***** DATA FOR THE TASK

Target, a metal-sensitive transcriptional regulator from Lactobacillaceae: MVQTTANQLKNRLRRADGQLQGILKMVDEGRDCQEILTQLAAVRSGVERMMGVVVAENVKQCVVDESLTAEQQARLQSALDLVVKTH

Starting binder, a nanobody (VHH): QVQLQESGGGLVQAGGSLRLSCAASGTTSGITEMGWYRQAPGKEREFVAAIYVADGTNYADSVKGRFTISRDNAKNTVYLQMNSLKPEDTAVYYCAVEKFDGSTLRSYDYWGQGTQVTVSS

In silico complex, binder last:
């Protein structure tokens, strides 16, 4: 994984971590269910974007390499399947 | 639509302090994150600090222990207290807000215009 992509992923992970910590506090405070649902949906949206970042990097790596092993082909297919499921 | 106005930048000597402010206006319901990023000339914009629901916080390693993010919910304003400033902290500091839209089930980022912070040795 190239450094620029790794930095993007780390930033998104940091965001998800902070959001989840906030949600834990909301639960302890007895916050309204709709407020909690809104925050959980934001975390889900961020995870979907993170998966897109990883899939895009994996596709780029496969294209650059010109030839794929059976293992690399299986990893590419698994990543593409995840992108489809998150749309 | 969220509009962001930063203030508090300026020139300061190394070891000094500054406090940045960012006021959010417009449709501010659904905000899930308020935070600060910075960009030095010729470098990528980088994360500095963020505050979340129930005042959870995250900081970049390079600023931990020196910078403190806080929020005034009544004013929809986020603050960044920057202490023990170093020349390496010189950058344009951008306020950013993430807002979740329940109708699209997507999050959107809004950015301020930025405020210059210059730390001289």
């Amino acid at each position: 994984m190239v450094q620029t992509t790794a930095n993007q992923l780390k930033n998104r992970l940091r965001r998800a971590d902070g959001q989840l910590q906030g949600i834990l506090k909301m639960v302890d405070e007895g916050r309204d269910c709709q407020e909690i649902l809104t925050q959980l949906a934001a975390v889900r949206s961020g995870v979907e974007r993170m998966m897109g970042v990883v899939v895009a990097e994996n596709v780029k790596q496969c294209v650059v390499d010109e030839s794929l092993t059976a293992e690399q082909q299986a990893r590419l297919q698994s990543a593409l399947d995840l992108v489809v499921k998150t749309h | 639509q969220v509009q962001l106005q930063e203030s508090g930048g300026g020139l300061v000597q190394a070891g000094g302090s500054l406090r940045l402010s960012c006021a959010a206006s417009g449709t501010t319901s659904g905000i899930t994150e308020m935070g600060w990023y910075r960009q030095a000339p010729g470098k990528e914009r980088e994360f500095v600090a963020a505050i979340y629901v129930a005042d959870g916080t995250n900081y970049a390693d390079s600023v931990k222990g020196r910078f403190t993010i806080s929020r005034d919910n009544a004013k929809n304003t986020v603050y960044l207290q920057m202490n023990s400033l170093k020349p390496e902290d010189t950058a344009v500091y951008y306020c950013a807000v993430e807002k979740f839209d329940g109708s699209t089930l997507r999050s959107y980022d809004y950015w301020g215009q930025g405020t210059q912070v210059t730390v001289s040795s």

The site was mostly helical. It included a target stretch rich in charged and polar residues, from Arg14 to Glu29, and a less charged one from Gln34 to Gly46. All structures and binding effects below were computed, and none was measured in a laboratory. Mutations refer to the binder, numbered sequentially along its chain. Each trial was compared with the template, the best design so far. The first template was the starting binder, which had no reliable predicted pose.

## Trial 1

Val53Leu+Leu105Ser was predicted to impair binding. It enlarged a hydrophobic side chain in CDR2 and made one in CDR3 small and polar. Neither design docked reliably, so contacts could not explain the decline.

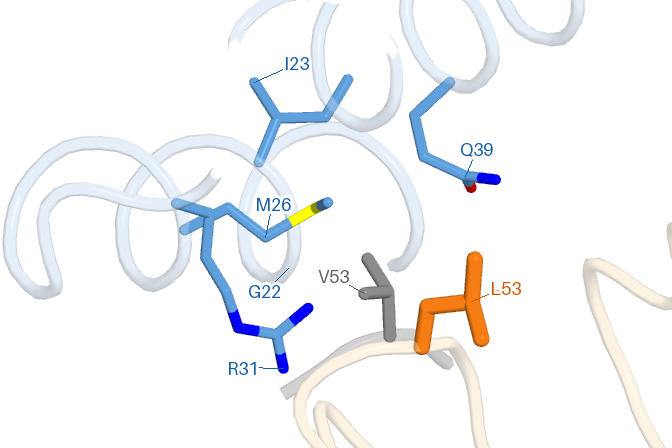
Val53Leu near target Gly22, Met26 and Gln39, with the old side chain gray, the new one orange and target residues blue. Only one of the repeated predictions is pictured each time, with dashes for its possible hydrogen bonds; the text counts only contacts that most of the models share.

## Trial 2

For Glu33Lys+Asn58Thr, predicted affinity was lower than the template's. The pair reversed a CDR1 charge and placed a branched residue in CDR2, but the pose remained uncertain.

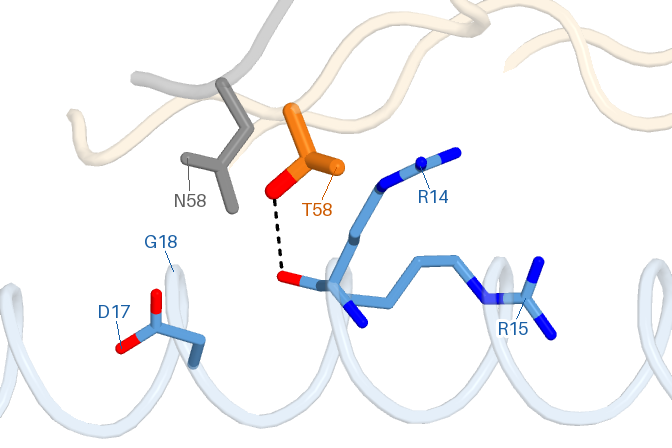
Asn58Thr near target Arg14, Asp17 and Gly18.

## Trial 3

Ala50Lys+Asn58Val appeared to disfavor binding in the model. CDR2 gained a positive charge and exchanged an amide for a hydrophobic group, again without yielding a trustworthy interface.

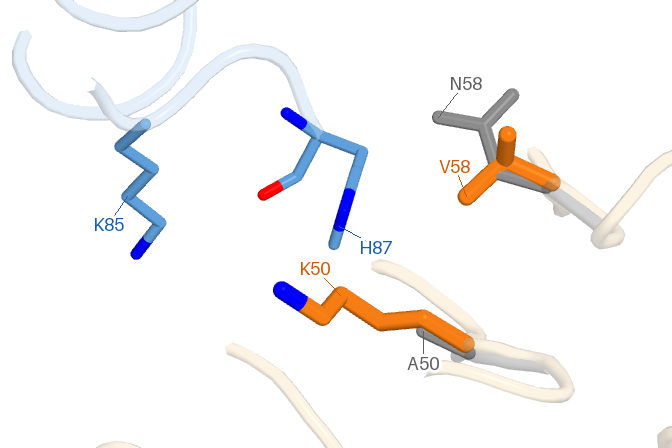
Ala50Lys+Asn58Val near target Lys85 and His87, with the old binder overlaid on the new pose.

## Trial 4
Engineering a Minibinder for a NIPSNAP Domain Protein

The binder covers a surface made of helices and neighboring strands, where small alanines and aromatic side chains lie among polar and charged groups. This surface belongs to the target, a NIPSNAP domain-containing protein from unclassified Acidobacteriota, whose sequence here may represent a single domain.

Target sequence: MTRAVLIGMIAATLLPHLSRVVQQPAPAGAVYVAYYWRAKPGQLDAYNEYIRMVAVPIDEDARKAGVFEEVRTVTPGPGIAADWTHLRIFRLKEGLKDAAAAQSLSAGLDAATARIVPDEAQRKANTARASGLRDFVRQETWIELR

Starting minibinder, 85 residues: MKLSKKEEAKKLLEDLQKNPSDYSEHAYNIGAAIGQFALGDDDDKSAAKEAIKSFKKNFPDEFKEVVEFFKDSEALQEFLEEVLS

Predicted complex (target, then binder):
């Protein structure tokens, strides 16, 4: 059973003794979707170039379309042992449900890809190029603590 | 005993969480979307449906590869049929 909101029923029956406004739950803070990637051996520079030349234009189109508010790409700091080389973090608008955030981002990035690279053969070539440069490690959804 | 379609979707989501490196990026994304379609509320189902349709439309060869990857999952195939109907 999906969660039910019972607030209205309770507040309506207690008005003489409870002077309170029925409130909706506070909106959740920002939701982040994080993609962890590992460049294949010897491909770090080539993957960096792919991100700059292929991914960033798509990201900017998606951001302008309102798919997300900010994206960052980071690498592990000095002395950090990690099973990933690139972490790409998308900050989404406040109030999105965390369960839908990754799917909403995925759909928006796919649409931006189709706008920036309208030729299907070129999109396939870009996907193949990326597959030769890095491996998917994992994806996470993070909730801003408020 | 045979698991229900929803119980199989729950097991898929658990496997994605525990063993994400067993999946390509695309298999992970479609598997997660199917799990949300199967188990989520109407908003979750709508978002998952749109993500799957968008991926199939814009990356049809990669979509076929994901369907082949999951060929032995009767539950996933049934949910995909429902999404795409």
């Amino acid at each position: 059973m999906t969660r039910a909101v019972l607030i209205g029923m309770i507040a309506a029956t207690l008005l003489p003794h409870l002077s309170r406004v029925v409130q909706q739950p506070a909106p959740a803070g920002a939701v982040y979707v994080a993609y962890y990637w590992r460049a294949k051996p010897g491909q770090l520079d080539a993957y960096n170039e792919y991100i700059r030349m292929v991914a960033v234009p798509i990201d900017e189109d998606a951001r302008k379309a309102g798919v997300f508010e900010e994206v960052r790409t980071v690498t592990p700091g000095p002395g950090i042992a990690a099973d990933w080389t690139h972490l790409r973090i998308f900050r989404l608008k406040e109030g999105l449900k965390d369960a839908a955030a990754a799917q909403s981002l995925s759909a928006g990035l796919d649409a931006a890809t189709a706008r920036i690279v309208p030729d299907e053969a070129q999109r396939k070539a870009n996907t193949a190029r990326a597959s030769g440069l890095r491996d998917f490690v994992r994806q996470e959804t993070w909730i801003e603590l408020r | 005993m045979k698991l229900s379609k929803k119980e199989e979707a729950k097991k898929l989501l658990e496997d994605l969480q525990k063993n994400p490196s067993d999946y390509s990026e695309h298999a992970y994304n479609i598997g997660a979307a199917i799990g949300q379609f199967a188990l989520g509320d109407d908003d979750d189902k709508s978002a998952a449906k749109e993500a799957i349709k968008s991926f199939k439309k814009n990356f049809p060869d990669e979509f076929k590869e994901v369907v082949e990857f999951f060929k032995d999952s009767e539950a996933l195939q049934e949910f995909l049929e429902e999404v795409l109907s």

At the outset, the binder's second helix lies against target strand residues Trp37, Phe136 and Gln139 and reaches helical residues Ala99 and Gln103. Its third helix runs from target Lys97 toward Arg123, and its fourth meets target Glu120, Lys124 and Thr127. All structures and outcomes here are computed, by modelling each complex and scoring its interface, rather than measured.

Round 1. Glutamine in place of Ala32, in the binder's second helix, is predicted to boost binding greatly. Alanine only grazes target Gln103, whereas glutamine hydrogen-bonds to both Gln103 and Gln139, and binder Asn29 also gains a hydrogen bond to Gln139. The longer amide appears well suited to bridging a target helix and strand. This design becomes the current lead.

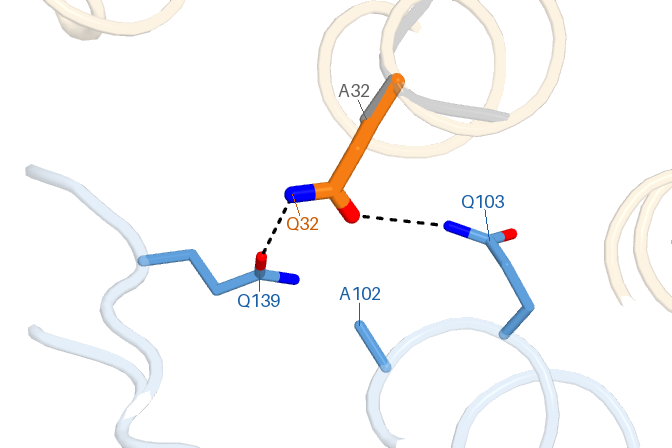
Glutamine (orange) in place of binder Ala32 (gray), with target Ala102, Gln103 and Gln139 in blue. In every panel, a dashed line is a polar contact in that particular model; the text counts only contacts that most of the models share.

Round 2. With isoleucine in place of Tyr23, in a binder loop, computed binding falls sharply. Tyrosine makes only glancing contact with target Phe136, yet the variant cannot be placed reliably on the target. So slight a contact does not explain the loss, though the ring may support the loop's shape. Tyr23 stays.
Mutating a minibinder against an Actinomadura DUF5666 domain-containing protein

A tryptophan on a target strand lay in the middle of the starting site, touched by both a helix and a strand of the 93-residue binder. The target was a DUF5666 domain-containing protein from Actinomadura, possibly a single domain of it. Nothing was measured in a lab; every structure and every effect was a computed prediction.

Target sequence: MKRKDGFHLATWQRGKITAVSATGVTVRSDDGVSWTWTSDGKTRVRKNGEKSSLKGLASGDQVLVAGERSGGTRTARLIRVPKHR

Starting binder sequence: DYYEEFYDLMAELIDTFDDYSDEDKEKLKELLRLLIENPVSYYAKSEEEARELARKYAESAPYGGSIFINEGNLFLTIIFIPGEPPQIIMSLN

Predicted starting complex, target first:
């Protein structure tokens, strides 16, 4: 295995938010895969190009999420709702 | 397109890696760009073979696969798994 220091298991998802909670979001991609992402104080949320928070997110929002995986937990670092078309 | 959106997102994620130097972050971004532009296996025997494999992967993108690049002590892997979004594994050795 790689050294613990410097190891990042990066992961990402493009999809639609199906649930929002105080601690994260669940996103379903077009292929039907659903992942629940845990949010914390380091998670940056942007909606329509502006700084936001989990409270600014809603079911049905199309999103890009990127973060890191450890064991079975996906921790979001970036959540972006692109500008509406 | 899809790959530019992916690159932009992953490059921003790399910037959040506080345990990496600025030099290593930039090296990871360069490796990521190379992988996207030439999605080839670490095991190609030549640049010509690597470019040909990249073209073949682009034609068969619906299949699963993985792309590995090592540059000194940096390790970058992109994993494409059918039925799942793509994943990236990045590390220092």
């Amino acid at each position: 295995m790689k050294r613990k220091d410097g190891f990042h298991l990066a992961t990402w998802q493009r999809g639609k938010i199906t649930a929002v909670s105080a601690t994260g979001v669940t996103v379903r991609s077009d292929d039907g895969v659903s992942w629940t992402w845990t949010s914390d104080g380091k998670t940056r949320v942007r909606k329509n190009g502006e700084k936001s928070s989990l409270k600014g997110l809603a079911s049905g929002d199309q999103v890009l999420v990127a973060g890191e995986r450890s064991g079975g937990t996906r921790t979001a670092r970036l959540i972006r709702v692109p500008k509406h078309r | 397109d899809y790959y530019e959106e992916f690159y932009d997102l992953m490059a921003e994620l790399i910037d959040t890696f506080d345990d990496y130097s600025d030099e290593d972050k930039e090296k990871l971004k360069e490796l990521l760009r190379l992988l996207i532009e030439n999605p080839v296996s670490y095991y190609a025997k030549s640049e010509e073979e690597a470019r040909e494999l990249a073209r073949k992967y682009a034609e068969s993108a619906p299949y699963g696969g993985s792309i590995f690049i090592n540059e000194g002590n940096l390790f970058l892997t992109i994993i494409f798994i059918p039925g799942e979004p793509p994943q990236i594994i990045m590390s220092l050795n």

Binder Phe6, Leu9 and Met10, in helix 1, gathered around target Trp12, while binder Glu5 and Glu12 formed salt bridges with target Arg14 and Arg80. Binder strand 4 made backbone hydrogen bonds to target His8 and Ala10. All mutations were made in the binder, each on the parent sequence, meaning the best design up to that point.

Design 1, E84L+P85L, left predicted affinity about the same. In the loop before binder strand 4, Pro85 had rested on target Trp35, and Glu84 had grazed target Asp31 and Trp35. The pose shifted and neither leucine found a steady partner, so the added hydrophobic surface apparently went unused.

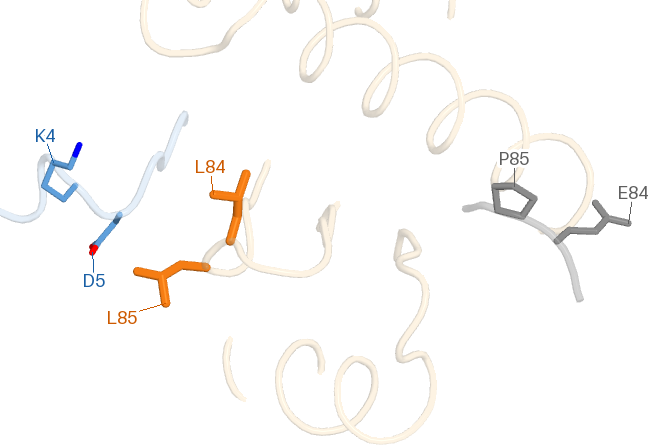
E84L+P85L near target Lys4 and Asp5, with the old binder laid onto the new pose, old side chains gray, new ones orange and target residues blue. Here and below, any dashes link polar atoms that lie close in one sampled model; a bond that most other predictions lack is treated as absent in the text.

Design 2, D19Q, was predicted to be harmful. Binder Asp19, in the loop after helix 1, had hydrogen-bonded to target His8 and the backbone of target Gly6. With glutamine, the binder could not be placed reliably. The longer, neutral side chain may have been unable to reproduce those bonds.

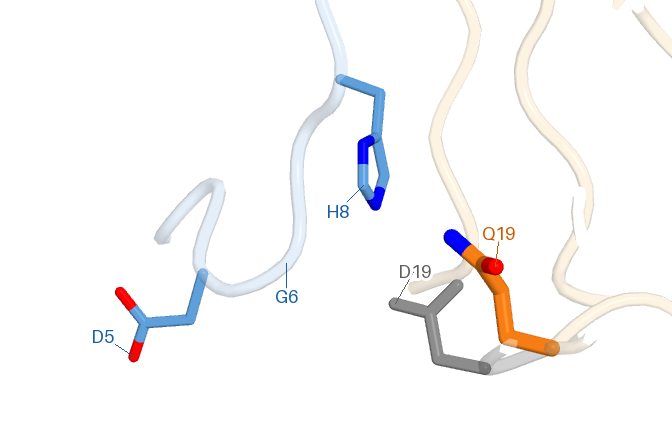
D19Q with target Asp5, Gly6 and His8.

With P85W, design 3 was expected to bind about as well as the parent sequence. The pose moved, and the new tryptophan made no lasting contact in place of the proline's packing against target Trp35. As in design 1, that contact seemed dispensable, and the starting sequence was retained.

**********

Give back exactly the lines of the listing above, starting with its first line and ending with the line that holds "16, 4: 994984971590269910974007390499399947".

> [EXERCISE OUTPUT]:
Target, a metal-sensitive transcriptional regulator from Lactobacillaceae: MVQTTANQLKNRLRRADGQLQGILKMVDEGRDCQEILTQLAAVRSGVERMMGVVVAENVKQCVVDESLTAEQQARLQSALDLVVKTH

Starting binder, a nanobody (VHH): QVQLQESGGGLVQAGGSLRLSCAASGTTSGITEMGWYRQAPGKEREFVAAIYVADGTNYADSVKGRFTISRDNAKNTVYLQMNSLKPEDTAVYYCAVEKFDGSTLRSYDYWGQGTQVTVSS

In silico complex, binder last:
């Protein structure tokens, strides 16, 4: 994984971590269910974007390499399947 | 639509302090994150600090222990207290807000215009 992509992923992970910590506090405070649902949906949206970042990097790596092993082909297919499921 | 106005930048000597402010206006319901990023000339914009629901916080390693993010919910304003400033902290500091839209089930980022912070040795 190239450094620029790794930095993007780390930033998104940091965001998800902070959001989840906030949600834990909301639960302890007895916050309204709709407020909690809104925050959980934001975390889900961020995870979907993170998966897109990883899939895009994996596709780029496969294209650059010109030839794929059976293992690399299986990893590419698994990543593409995840992108489809998150749309 | 969220509009962001930063203030508090300026020139300061190394070891000094500054406090940045960012006021959010417009449709501010659904905000899930308020935070600060910075960009030095010729470098990528980088994360500095963020505050979340129930005042959870995250900081970049390079600023931990020196910078403190806080929020005034009544004013929809986020603050960044920057202490023990170093020349390496010189950058344009951008306020950013993430807002979740329940109708699209997507999050959107809004950015301020930025405020210059210059730390001289």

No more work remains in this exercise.